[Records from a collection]
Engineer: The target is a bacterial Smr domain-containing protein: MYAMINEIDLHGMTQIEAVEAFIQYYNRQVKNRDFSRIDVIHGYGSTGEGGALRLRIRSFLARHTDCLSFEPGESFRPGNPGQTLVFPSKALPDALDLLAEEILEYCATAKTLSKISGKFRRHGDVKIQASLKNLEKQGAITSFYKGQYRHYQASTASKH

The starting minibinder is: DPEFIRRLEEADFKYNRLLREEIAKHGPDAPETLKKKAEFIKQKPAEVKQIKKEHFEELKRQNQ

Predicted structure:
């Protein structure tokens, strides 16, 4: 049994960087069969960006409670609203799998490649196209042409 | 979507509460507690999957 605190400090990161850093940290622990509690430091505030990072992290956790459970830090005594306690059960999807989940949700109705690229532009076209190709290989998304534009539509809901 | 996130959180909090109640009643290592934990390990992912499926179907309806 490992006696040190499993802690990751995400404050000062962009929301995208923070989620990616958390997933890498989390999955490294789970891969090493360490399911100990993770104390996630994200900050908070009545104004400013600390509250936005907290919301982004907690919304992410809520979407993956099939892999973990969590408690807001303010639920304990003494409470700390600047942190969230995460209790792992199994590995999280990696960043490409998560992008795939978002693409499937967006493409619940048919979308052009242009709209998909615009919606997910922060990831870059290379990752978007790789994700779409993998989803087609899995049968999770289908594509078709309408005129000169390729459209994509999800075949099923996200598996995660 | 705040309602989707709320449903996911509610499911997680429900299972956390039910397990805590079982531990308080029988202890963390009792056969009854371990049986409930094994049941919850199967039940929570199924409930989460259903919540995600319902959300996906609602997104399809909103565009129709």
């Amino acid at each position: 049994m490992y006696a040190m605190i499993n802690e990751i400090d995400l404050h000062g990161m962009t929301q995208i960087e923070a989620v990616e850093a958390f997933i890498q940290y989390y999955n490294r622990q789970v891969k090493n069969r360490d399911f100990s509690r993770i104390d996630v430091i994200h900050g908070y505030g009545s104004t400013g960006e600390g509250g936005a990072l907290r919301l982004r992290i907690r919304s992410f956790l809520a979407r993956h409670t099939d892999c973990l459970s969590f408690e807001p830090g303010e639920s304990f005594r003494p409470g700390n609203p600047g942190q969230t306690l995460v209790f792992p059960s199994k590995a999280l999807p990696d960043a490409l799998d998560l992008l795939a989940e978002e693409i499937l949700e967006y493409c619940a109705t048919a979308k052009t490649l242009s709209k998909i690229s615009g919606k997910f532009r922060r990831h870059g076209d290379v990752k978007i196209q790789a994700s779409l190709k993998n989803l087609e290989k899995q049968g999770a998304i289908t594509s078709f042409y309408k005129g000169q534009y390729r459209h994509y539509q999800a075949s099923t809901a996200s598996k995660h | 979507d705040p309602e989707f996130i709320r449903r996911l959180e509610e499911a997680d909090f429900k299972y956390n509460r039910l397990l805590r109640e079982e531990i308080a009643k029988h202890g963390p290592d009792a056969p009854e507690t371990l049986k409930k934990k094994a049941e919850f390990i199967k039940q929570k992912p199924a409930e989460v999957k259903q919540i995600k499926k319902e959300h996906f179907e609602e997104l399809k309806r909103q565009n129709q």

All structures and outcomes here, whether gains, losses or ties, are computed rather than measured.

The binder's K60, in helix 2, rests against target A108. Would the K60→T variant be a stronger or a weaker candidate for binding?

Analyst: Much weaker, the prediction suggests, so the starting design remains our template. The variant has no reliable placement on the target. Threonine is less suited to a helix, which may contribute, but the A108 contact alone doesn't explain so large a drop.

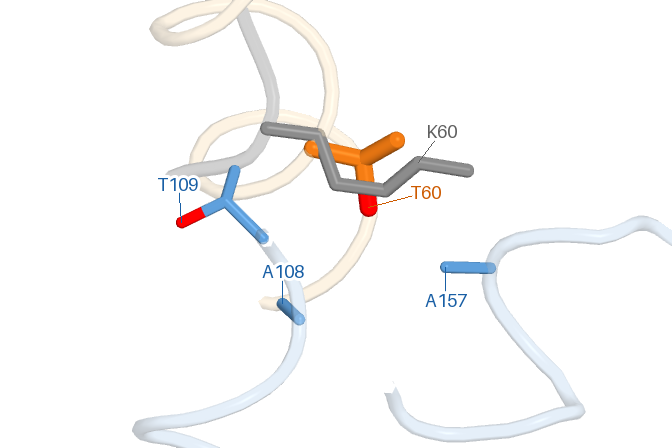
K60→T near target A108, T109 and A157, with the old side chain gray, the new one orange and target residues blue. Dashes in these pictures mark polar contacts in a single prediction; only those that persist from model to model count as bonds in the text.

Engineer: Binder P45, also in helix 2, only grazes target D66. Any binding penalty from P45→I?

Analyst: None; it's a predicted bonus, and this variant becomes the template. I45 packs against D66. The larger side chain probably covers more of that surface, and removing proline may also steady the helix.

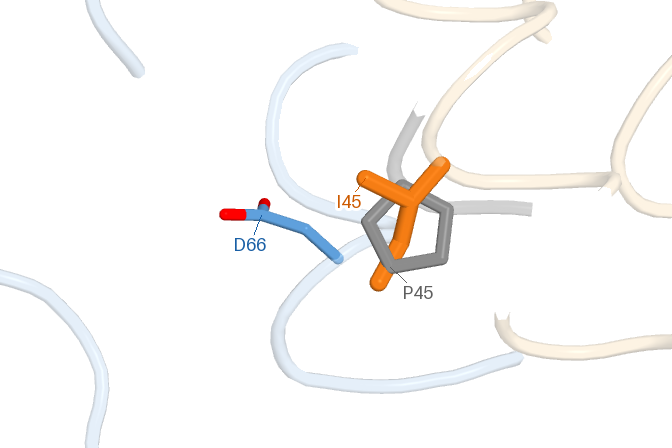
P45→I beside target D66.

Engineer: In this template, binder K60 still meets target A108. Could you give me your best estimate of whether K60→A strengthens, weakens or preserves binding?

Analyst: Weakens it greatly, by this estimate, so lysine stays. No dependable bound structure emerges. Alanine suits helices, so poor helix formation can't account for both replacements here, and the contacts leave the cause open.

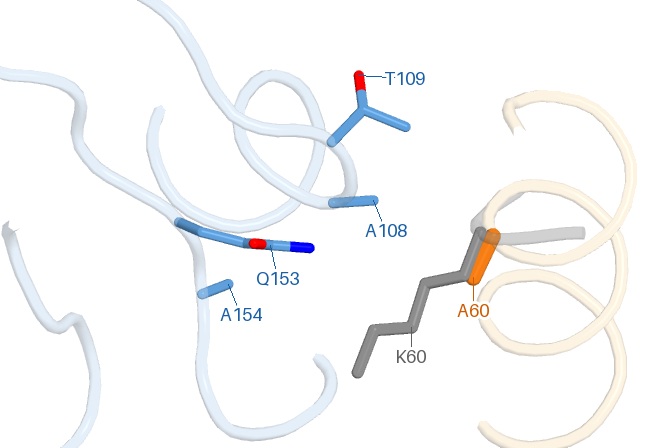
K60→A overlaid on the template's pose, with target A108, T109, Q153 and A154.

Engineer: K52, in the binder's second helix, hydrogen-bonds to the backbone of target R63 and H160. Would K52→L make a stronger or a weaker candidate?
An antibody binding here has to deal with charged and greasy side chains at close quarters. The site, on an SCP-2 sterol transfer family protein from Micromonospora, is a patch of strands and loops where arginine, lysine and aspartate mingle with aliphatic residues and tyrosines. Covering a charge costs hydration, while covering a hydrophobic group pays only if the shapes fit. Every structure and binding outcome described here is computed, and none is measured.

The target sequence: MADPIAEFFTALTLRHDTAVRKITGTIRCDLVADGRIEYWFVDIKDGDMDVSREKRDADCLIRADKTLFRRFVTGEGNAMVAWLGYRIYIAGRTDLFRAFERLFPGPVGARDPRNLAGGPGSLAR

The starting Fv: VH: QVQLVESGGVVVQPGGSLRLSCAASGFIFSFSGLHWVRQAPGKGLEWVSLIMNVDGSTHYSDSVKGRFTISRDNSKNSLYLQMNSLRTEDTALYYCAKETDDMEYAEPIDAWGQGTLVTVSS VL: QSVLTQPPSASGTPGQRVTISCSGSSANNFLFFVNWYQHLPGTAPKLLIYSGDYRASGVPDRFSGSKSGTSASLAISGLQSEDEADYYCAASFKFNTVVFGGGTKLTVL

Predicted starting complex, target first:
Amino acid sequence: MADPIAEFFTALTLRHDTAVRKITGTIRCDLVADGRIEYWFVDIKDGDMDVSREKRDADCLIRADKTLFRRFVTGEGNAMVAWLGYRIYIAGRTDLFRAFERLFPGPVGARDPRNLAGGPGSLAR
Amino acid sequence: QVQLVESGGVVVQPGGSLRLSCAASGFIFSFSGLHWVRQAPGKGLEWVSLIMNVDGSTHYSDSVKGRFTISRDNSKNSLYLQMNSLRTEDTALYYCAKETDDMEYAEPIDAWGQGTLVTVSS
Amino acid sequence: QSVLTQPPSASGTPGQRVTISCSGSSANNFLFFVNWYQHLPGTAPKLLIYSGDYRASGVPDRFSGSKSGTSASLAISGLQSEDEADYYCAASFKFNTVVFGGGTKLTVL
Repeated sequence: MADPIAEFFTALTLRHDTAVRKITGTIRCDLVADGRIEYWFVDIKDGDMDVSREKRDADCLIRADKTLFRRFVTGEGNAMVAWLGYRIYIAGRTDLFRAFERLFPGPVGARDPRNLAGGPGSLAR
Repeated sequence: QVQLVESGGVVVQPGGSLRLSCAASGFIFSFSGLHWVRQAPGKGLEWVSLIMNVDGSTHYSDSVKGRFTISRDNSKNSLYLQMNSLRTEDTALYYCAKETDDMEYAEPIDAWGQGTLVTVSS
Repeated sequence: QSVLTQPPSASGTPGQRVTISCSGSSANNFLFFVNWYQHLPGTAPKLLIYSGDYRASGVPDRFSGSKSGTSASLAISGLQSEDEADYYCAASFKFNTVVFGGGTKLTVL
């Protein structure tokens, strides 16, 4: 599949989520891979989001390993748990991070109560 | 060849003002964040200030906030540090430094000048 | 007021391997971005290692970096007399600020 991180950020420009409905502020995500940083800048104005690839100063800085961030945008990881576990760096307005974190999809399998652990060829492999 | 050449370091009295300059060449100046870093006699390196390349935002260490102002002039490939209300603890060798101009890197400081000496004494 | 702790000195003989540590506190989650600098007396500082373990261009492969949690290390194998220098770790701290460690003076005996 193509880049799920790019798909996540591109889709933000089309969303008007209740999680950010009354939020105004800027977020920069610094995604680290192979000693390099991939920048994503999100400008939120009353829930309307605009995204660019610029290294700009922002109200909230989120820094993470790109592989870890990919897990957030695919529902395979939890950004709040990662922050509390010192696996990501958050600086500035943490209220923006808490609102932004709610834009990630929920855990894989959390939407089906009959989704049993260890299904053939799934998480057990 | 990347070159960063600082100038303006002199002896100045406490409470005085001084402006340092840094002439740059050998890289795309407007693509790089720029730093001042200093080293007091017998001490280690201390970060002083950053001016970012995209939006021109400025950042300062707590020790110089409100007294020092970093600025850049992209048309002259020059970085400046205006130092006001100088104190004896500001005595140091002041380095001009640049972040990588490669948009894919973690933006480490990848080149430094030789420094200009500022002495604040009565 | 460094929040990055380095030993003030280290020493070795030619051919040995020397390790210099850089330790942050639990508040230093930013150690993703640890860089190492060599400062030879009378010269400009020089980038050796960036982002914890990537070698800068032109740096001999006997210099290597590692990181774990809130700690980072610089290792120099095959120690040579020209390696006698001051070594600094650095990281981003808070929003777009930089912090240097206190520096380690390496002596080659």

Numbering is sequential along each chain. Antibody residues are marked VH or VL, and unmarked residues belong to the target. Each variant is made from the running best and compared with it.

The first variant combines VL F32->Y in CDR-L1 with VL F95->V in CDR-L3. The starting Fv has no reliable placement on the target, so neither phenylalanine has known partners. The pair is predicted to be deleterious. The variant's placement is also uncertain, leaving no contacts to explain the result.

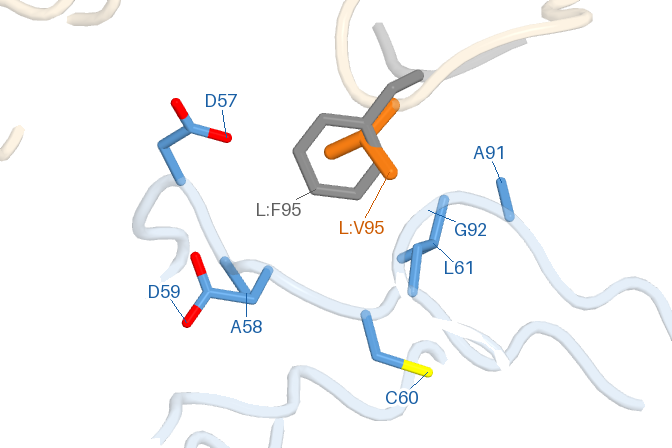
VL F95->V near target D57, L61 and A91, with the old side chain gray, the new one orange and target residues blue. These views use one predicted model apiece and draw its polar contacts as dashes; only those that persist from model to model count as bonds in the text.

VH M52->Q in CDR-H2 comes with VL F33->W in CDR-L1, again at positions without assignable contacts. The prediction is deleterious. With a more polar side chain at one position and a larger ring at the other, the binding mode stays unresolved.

▸ Work request:
In the records, which lines mention the word "Repeated"? Copy those lines.

▸ Exercise output:
Repeated sequence: MADPIAEFFTALTLRHDTAVRKITGTIRCDLVADGRIEYWFVDIKDGDMDVSREKRDADCLIRADKTLFRRFVTGEGNAMVAWLGYRIYIAGRTDLFRAFERLFPGPVGARDPRNLAGGPGSLAR
Repeated sequence: QVQLVESGGVVVQPGGSLRLSCAASGFIFSFSGLHWVRQAPGKGLEWVSLIMNVDGSTHYSDSVKGRFTISRDNSKNSLYLQMNSLRTEDTALYYCAKETDDMEYAEPIDAWGQGTLVTVSS
Repeated sequence: QSVLTQPPSASGTPGQRVTISCSGSSANNFLFFVNWYQHLPGTAPKLLIYSGDYRASGVPDRFSGSKSGTSASLAISGLQSEDEADYYCAASFKFNTVVFGGGTKLTVL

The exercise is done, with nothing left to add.